Yogyakarta, Aktual.com – Economist Intelligence Unit (EIU) menyebutkan bahwa DKI Jakarta menjadi kota paling rawan se-Asia mengalahkan sejumlah wilayah lain seperti Teheran (Iran), Ho Chi Minh City (Vietnam), Mumbai dan Delhi (India) serta Beijing (China).

“Wajar jika dikatakan Jakarta sebagai kota (paling) tidak aman.
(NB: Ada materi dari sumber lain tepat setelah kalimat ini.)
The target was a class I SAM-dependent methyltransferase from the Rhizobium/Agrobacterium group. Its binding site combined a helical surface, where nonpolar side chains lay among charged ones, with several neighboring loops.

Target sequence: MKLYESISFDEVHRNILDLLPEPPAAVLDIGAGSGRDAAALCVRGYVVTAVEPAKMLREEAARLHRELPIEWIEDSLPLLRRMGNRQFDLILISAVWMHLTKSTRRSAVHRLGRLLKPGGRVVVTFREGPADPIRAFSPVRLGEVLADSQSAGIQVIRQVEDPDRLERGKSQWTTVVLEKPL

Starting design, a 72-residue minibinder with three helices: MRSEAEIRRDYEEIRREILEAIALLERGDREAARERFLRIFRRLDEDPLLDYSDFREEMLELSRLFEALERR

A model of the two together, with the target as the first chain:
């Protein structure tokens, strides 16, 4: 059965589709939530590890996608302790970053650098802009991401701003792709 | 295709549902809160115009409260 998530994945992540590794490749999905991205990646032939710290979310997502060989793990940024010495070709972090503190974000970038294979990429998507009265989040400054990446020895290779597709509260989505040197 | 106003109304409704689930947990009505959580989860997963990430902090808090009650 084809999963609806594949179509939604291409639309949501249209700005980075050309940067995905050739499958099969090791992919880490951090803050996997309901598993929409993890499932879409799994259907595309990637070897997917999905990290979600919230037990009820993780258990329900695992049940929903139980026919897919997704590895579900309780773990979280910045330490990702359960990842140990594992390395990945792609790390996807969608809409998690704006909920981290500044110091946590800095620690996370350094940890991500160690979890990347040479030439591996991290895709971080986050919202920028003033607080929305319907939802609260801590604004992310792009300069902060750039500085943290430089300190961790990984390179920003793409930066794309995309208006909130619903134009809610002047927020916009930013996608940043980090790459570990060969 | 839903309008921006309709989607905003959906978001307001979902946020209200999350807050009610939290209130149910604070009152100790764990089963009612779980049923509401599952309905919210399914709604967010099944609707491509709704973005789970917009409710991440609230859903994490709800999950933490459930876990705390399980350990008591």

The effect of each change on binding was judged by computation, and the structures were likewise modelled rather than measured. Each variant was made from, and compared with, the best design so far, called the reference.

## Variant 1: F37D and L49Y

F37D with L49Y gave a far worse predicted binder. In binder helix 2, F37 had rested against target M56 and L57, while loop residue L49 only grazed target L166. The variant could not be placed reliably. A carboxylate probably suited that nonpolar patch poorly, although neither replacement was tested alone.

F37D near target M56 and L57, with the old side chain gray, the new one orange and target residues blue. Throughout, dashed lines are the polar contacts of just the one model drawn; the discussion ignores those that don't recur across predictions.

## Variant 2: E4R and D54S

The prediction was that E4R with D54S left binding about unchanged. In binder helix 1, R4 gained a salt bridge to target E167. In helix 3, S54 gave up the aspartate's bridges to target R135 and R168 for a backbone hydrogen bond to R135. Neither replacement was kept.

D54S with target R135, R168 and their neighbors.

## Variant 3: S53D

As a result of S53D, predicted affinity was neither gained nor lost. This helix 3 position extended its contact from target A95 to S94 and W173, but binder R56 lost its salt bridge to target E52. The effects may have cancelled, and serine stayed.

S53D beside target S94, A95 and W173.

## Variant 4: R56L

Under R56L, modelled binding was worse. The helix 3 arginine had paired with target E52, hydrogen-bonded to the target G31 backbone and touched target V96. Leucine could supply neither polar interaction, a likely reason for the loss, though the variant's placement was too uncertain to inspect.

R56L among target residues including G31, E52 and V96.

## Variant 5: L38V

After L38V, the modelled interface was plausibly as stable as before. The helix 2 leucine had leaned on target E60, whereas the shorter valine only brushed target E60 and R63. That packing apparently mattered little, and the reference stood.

Di Indonesia setidaknya ada empat kota yang rawan kriminal yakni Jakarta, Medan, Makassar dan Surabaya,” ujar Ketua Presidium Indonesia Police Watch (IPW) Neta S Pane, Kamis (2/3).

Meski bukan hal baru, Neta menganggap hasil kajian Divisi Riset dan Analisis The Economist Group ini patut dicermati, karena menjadi tantangan bagi pemerintah maupun Kepolisian Republik Indonesia.

Predikat yang disematkan pada Jakarta bisa berdampak luas secara nasional, investor asing bakal berpikir ulang menanamkan modal dan wisatawan mancanegara akan takut berpelesir karena menganggap Ibukota Indonesia tidak kondusif.

“Pertama pemerintah harus menekankan kepada Polri agar benar-benar bisa menjaga keamanan Jakarta dan menekan angka kejahatan serta tidak ada lagi orang asing jadi korban kejahatan apalagi korban pembunuhan,” paparnya.

Termasuk kejahatan di ranah digital atau internet melalui media sosial yang kian menonjol, sehingga tidak mengherankan bagi Neta bila beberapa waktu lalu polisi menangkap sejumlah orang asing yang melakukan penipuan lewat IT.

Penangkapan tersebut menunjukkan bahwa orang asing melihat Indonesia dan Jakarta sebagai lahan potensial ajang penipuan lewat cyber, banyak orang asing berbondong ke Jakarta hanya untuk melakukan praktik penipuan.

“Diharapkan direktorat (Cybercrime Mabes Polri) bisa segera berlari kencang dalam melakukan deteksi dan antisipasi dini agar kejahatan cyber terutama yang dilakukan orang asing di Jakarta bisa dikendalikan,” ucapnya.

Diketahui, EIU menyebut Jakarta menjadi kota paling tidak aman se-Asia dengan skor keamanan sebesar 53,7. Dalam skala 100, ibu kota Indonesia ini mendapat skor terendah yakni 48,5 dalam keamanan digital dan 59,2 untuk keamanan pribadi.

Bukan hanya kejahatan berat atau kejahatan umum yang mengancam nyawa, tapi juga mencakup kejahatan dan keamanan digital yang mengukur seberapa besar kemungkinan seseorang jadi korban pelanggaran privasi atau penipuan berbasis internet.